BABE MAGNET

Topher McGibbon’s 18-month-old enterprise, Kid Car NY, has a loyal clientele and a lengthy waiting list. But when he started out, McGibbon literally couldn’t give his services away.

Kid Car is a taxi service designed for parents of infants and young children, offering minivans kitted out with professionally installed car seats and specially trained drivers. So when he launched the business last year, McGibbon’s first step when it came to attracting customers “was to buy some vehicles and drive around New York and offering rides to people with strollers trying to hail cabs.”

It turned out to be a tougher sell than he’d expected.

“Nobody would take one,” says McGibbon, a 35-year-old Atlanta native and Columbia grad. “It turned out New Yorkers are suspicious of getting something for nothing.”

McGibbon first had the idea for a child-tailored, Manhattan-based car service six years ago, while he was living in San Francisco and working for a software company. He’d come to visit friends in New York, and when they went out for brunch on the Upper West Side and “the restaurant was full of screaming kids,” he recalls.

“Somehow the conversation got around to: How did all of these kids get home from the hospital? One of my friends was a pediatrician, and he told me that by law, babies leaving the hospital have to be in a car seat.”

The seed of McGibbon’s business was planted. At first, he considered starting up a company that would specialize in ferrying infants home for the first time. After looking into birthrates, though, he decided “it didn’t make a lot of sense, numbers-wise.”

But he learned a few other things during his research. First, that a state law mandating that children under 4 have to be secured in a child seat didn’t apply to taxis, and second, that more than 2,500 kids were injured in cab accidents every year. Thinking he might be onto something, McGibbon made another trip to Manhattan to investigate.

“I literally came to NYC and canvassed likely Kid Car customers myself,” he says. “I walked up to families with strollers on the street. My uncle works in market research, and he helped me put together a survey that took about 20 minutes to complete, and it was skewed to get a ‘no’ answer to the ultimate question: Should this business be started?”

His uncle told him he’d be luck to get a handful of respondents, but McGibbon found he’d hit on something of a hot-button issue.

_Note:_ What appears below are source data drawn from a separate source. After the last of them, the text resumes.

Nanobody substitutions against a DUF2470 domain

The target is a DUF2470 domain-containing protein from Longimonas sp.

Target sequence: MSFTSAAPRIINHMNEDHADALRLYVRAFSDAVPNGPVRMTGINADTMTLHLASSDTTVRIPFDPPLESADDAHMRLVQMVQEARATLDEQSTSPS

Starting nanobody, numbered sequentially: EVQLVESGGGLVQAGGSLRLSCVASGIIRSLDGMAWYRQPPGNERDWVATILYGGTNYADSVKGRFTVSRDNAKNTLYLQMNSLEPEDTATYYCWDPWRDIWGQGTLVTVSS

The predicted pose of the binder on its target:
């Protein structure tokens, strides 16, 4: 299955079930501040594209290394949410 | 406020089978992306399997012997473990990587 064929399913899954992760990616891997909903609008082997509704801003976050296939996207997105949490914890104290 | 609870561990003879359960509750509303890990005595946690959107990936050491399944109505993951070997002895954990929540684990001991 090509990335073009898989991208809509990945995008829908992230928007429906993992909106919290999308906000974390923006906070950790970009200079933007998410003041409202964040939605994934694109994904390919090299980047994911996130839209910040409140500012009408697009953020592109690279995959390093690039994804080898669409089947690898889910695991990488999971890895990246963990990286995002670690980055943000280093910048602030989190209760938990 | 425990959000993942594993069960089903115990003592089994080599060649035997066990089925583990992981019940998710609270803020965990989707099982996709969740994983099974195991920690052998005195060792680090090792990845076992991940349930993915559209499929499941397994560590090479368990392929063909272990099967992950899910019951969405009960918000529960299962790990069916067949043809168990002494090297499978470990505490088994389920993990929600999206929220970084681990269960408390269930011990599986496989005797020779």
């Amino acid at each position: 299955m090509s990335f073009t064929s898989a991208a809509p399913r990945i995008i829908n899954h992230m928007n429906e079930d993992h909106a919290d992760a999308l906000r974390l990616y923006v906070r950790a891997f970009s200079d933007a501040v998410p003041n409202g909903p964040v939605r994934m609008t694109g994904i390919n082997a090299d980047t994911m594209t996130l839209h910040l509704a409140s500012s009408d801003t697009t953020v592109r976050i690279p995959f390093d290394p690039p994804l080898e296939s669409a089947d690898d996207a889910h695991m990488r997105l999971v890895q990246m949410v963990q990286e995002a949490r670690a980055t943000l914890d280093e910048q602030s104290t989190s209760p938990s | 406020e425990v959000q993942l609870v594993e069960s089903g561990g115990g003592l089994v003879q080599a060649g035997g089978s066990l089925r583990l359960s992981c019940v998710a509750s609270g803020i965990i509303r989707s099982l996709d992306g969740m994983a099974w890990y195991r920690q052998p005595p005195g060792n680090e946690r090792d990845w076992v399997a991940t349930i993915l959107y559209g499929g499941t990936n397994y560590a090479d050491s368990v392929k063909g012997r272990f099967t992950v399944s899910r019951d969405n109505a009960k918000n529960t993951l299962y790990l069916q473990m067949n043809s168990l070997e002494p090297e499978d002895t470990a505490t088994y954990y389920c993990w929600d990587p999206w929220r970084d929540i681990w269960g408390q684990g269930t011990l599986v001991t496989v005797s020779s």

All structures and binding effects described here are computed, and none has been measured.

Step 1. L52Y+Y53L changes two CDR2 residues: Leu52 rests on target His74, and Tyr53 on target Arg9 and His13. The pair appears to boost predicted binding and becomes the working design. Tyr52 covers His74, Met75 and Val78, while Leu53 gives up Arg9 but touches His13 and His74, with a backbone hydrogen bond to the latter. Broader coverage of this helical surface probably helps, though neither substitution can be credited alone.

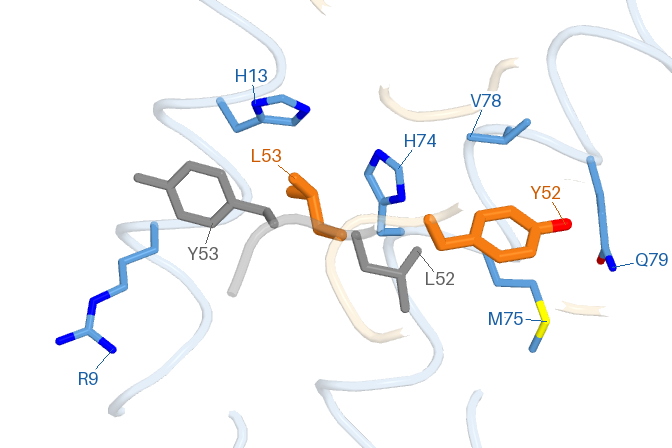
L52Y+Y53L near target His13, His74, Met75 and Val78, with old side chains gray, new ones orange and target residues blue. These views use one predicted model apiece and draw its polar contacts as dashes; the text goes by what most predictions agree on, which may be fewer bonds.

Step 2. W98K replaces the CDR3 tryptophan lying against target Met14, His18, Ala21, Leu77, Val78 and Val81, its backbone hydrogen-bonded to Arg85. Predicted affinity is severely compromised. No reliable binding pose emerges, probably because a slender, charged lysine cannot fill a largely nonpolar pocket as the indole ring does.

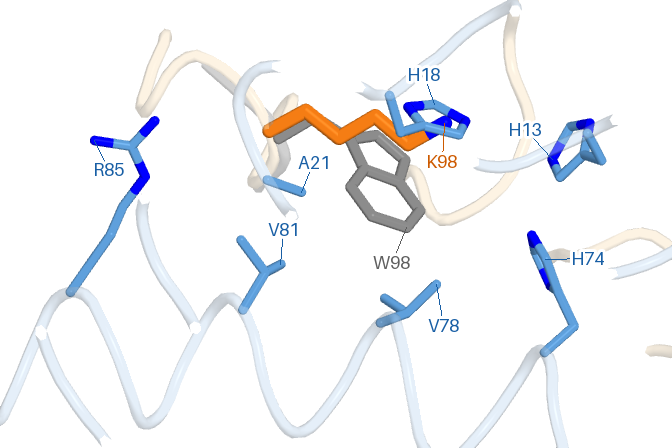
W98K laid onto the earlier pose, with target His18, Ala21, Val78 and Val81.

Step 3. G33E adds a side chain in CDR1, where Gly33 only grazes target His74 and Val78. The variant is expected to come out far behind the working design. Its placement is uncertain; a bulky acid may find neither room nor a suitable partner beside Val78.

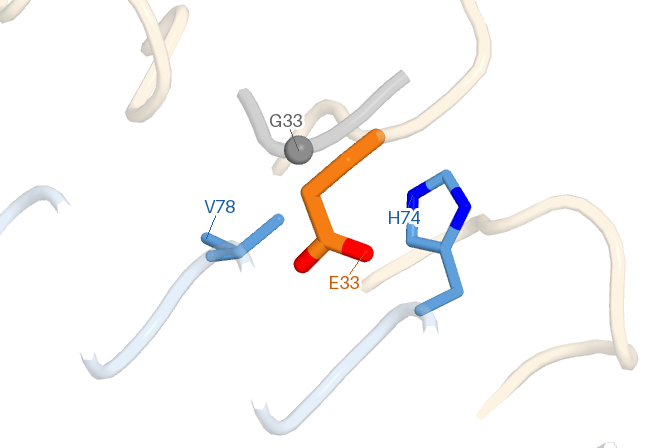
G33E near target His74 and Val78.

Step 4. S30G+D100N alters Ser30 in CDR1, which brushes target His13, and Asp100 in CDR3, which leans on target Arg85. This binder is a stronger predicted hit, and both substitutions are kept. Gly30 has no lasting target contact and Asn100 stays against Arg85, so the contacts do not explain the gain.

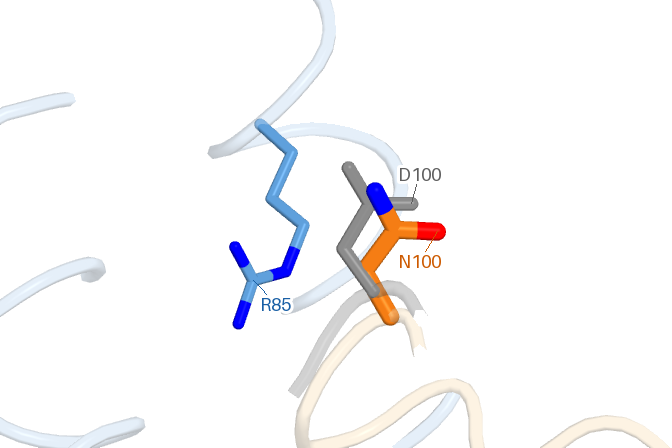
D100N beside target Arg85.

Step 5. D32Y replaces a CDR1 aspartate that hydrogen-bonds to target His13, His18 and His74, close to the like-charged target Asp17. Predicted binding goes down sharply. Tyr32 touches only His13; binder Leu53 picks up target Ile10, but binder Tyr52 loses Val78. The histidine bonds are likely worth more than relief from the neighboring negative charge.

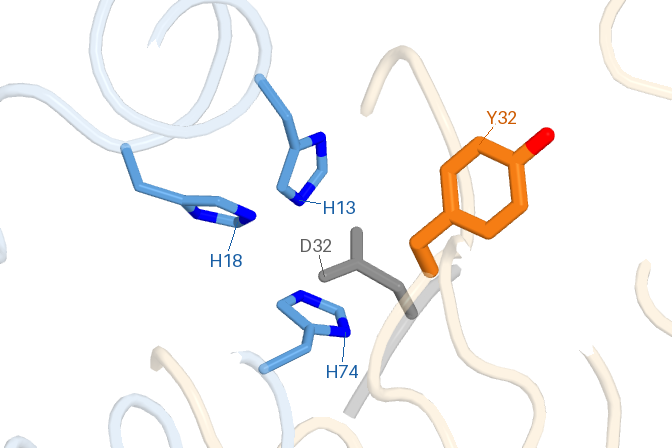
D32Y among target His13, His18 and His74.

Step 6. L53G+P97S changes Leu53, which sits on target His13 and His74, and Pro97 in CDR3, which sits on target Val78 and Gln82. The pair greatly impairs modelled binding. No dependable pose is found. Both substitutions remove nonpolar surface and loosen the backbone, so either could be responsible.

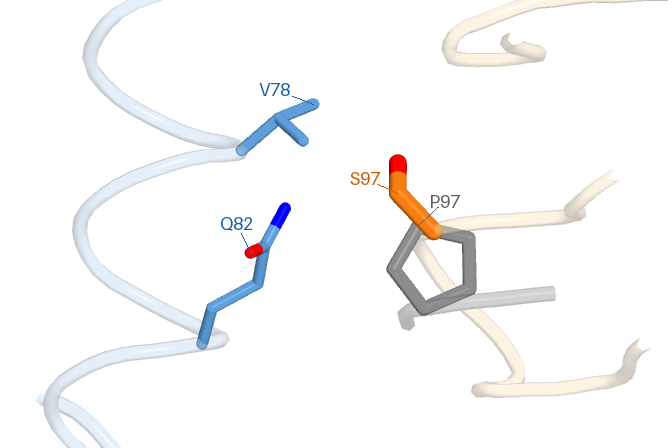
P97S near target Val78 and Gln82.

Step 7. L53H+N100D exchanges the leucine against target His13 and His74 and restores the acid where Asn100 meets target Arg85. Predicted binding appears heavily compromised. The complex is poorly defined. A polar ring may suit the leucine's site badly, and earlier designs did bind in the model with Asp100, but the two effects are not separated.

“Eighty percent of the people I approached told me, ‘This’ – the lack of safe, convenient transportation for their kids – ‘is something that drives me crazy, I have all the time in the world,’ and they answered my entire survey.”

McGibbon’s next step was to call on a Manhattan venture capitalist, who, with three kids, represented “our ideal market,” says McGibbon. He was somewhat less enthusiastic.

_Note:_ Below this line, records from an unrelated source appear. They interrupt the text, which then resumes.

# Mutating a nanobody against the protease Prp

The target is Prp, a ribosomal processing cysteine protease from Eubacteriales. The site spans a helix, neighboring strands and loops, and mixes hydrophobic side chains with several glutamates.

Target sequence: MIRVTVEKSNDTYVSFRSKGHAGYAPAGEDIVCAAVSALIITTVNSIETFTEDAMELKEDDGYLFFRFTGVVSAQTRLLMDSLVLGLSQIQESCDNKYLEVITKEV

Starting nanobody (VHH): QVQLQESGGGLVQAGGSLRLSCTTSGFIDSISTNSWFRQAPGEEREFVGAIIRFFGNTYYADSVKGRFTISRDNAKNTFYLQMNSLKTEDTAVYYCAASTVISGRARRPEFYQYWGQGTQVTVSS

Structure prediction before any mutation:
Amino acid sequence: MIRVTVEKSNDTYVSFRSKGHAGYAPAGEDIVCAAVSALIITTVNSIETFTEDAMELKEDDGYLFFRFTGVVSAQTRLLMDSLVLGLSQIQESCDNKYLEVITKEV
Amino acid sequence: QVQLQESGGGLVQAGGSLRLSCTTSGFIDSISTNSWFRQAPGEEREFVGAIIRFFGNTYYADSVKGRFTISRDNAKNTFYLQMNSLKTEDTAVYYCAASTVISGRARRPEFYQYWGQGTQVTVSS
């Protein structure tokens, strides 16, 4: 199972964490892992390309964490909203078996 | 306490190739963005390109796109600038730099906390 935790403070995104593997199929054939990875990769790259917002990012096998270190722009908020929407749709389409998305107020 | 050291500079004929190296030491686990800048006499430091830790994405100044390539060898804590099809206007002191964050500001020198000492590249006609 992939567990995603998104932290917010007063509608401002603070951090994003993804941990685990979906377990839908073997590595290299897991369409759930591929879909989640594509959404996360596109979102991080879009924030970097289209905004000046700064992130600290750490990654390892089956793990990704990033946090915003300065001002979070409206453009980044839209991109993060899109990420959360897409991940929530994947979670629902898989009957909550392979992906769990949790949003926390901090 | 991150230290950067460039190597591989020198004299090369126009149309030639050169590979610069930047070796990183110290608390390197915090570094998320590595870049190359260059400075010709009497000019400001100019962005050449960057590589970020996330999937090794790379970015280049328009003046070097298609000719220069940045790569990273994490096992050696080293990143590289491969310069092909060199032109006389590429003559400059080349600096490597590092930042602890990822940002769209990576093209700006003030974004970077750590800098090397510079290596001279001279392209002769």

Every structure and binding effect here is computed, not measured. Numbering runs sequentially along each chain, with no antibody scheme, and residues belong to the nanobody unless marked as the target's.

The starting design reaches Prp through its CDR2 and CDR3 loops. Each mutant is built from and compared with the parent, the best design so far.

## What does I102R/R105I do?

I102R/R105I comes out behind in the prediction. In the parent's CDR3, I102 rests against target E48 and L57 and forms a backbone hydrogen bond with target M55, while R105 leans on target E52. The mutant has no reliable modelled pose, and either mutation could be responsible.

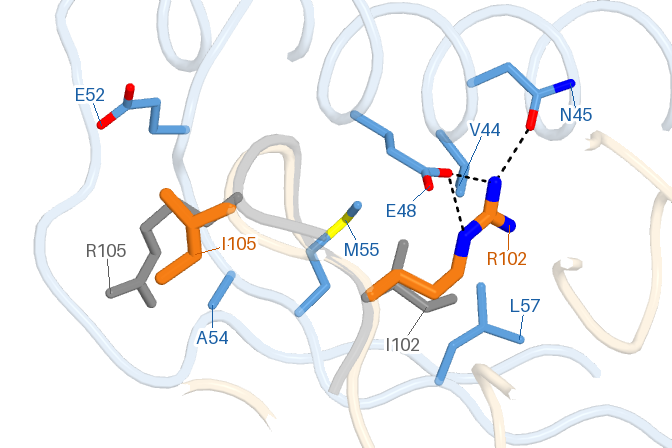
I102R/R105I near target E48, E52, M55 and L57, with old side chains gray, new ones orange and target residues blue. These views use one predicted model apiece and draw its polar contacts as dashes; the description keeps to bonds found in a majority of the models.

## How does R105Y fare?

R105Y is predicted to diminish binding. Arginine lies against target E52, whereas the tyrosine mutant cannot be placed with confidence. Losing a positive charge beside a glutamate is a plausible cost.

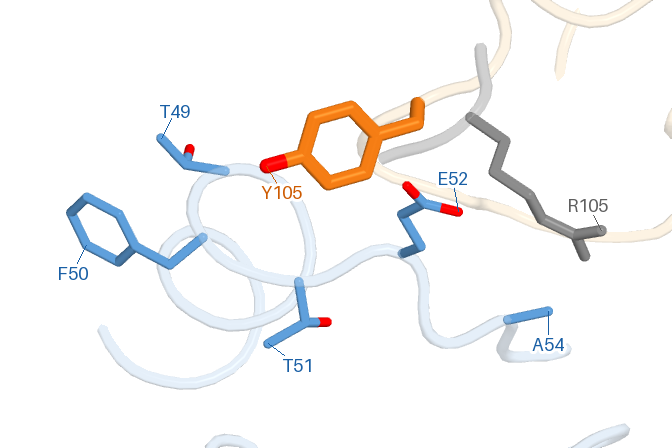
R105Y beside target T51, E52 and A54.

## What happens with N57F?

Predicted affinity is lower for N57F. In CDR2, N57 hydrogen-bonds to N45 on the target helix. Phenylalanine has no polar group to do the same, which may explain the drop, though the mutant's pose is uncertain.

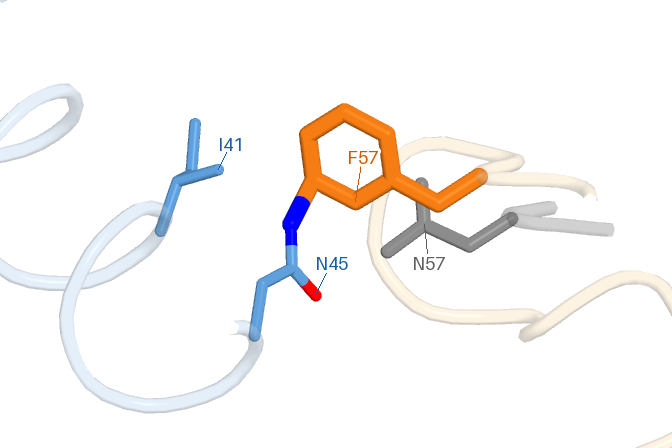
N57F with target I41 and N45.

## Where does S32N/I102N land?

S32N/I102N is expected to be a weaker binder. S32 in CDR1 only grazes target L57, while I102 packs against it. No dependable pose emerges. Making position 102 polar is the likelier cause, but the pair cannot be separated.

“He said, ‘I’ve been doing this for 12 years, and this is the dumbest idea I’ve ever heard,'” McGibbon recalls. “He told me he’d never pay a premium for Kid Car when he can hail a cab on every street corner. He really took the wind out of my sails.”

But McGibbon’s idea wouldn’t die, even as he went off to the University of Michigan to get an MBA. And when he heard that New York City had raised the mandated car-seat age to 7, “effectively doubling my numbers,” and factored in the increasing number of parents who were choosing to raise their children in Manhattan instead of heading for the suburbs, he decided his time had come. So he worked on a business plan in school, and after graduating put together an initial round of funding from friends in Atlanta.

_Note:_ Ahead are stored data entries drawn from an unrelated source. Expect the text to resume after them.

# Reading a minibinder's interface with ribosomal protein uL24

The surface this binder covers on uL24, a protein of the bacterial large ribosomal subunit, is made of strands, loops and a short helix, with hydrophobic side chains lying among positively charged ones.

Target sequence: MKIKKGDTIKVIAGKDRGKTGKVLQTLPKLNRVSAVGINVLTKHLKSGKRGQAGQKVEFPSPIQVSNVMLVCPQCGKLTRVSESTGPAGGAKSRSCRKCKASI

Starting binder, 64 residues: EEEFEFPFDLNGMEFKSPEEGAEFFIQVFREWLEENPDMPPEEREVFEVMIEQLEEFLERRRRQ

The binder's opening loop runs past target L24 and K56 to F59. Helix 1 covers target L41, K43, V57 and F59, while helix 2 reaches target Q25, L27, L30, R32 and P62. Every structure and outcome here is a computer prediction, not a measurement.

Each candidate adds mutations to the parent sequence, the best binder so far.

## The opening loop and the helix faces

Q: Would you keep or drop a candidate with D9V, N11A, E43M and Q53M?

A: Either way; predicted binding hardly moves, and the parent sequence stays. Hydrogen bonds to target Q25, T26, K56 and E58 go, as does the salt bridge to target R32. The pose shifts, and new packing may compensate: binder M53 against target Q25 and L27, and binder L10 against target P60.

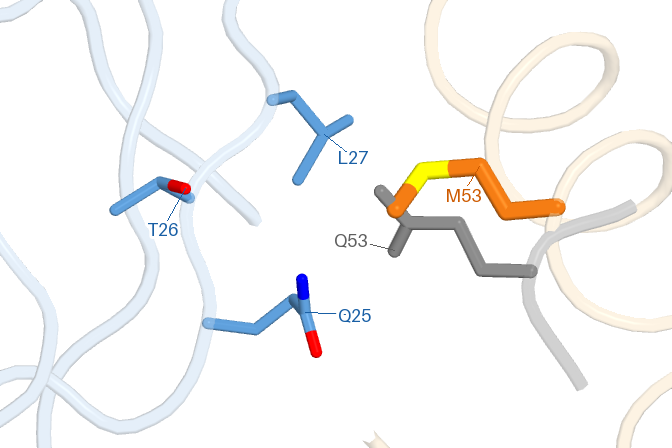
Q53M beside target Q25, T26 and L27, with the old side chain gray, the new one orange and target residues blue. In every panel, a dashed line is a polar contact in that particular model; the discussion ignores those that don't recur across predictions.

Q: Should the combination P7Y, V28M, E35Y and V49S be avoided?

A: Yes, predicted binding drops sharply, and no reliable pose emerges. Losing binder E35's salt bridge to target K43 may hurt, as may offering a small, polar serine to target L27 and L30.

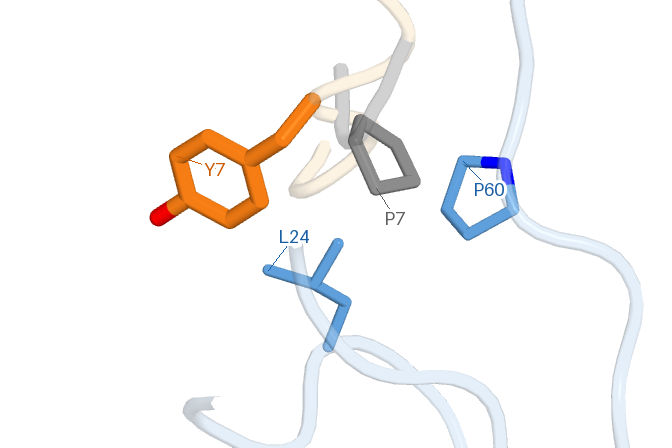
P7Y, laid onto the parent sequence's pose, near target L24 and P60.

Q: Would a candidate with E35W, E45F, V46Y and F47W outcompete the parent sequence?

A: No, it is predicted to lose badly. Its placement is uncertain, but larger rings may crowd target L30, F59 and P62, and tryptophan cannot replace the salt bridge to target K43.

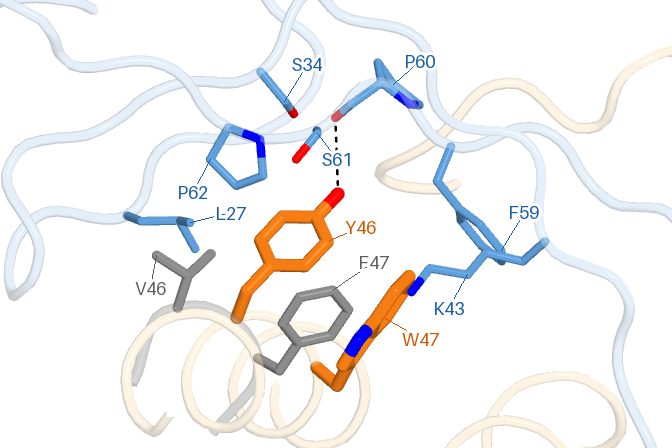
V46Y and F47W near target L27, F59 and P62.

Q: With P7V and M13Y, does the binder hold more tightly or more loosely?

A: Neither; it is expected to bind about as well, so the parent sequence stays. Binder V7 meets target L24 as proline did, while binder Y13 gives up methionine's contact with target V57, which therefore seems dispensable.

Vans hit the street last year, and, with help from mentions in New York magazine and the Web site Executivemoms.com, pretty quickly “we were off and running,” he says.

Today the Chelsea-based service has over 300 members, who pay $300 a year in exchange for discounted rates. For nonmembers, Kid Car charges $28 for a single journey within Manhattan, $70 by the hour and $100-plus for an airport run.

McGibbon is coy about discussing the growth of the business – he won’t divulge exact figures, or reveal how many vans he has on the street. But with “a waiting list as long as my arm,” he allows that “the consumer response has response has exceeded our expectations.” And he’s expanding – he’s added some new services, including Kid Car MD (for pediatric appointments) and Kid Car Outer Borough, and is considering branching out to other cities.

Not that it’s been easy money. To keep his business humming, McGibbon does everything from p.r. and marketing to cleaning car seats to getting behind the wheel during busy stretches. And while he doesn’t have children, he has something in common with the parents he serves – taking care of his baby is also a round-the-clock, seven-days-a-week proposition. “My time off is measured in hours, not days,” he says.